> WHAT THIS TASK INVOLVES
In the records below, count every line containing "minibinder". Reply with the number only.

====================

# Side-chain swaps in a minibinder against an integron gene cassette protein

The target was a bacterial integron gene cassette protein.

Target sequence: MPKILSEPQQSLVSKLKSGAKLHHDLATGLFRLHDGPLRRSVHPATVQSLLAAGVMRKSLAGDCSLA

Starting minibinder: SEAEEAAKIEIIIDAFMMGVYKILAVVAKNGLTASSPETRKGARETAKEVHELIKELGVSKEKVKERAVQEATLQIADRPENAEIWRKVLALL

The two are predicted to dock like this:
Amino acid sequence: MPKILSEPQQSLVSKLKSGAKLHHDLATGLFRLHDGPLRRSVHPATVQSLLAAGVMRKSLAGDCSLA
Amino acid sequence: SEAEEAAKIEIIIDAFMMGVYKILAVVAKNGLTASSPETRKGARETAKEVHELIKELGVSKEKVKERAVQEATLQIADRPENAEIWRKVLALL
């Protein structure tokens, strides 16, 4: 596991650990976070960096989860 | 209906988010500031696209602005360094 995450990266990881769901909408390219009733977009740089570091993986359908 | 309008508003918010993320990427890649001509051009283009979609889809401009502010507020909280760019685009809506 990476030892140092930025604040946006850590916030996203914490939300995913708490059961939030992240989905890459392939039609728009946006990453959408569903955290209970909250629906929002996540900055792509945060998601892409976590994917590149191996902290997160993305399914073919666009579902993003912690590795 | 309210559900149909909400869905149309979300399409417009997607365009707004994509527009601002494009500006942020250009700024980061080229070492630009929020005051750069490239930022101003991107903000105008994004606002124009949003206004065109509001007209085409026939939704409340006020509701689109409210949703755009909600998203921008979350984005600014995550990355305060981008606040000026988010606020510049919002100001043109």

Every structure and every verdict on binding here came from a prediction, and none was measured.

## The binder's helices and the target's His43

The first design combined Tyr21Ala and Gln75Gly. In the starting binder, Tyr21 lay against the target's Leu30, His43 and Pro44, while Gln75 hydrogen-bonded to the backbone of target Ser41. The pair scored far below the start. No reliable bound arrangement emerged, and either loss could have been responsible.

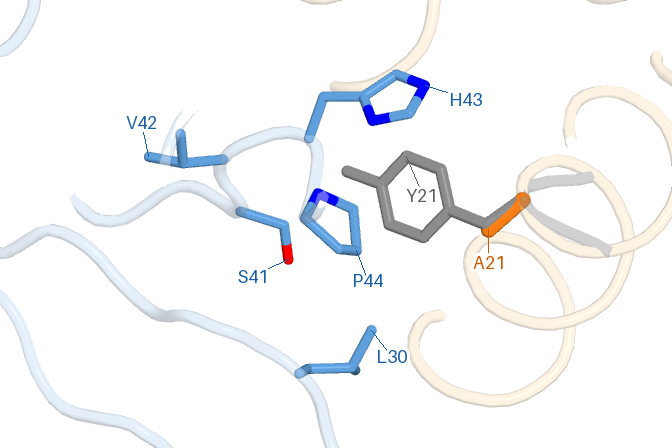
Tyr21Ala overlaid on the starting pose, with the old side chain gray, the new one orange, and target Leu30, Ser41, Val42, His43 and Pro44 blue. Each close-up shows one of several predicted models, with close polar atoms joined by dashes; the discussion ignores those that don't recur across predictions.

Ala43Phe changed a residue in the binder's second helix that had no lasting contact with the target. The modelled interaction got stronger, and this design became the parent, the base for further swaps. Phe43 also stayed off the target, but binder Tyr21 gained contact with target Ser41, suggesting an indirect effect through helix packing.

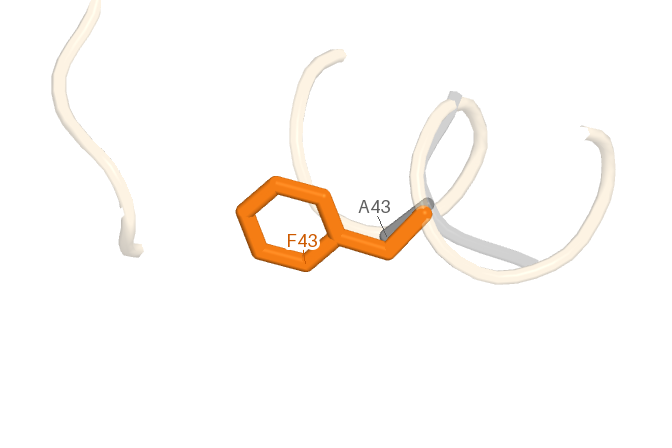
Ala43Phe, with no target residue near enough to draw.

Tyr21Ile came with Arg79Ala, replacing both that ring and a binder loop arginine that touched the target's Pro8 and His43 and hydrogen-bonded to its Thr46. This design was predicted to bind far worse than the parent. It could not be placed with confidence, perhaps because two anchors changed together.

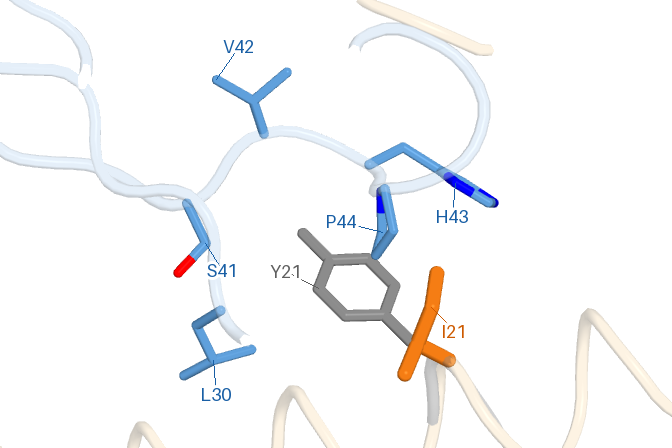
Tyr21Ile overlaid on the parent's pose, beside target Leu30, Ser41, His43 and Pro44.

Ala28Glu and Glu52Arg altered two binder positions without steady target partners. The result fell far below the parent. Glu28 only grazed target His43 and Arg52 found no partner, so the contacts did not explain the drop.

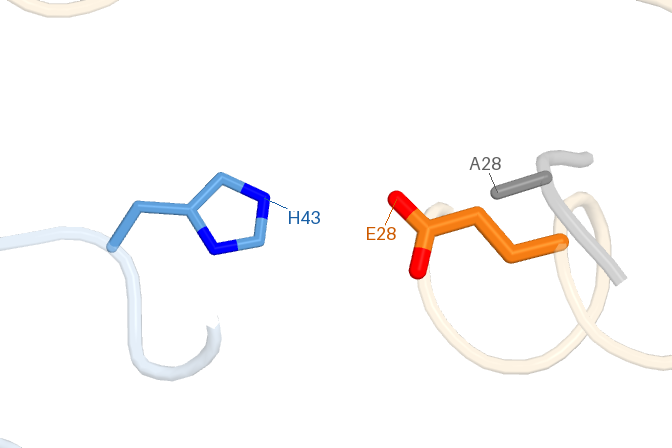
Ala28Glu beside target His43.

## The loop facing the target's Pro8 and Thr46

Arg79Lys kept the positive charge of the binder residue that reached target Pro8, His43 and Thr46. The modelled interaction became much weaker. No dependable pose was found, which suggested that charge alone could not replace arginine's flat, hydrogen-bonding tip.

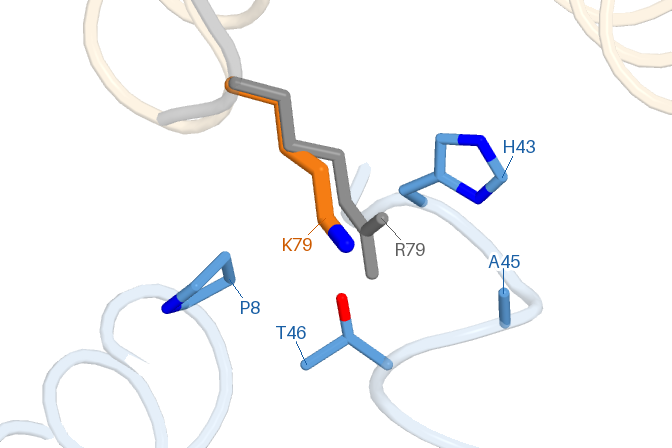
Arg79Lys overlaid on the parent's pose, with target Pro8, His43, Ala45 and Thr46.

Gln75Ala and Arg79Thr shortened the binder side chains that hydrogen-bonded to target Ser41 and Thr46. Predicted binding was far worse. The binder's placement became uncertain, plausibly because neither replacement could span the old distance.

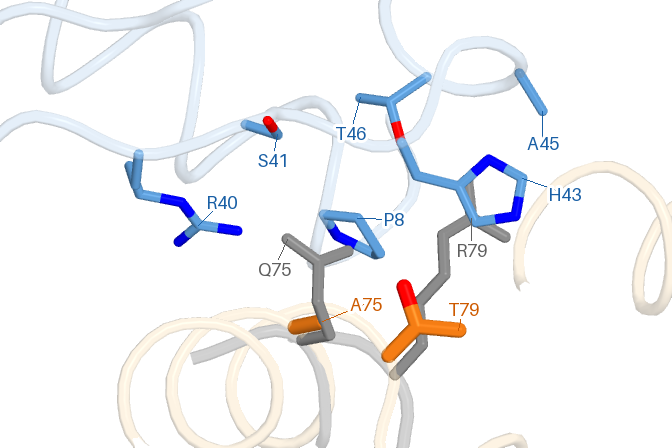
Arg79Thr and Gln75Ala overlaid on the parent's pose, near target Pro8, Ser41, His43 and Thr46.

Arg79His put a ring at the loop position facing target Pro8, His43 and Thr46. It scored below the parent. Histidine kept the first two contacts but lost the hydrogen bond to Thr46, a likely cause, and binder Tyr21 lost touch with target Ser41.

====================

> ANSWER BOX
2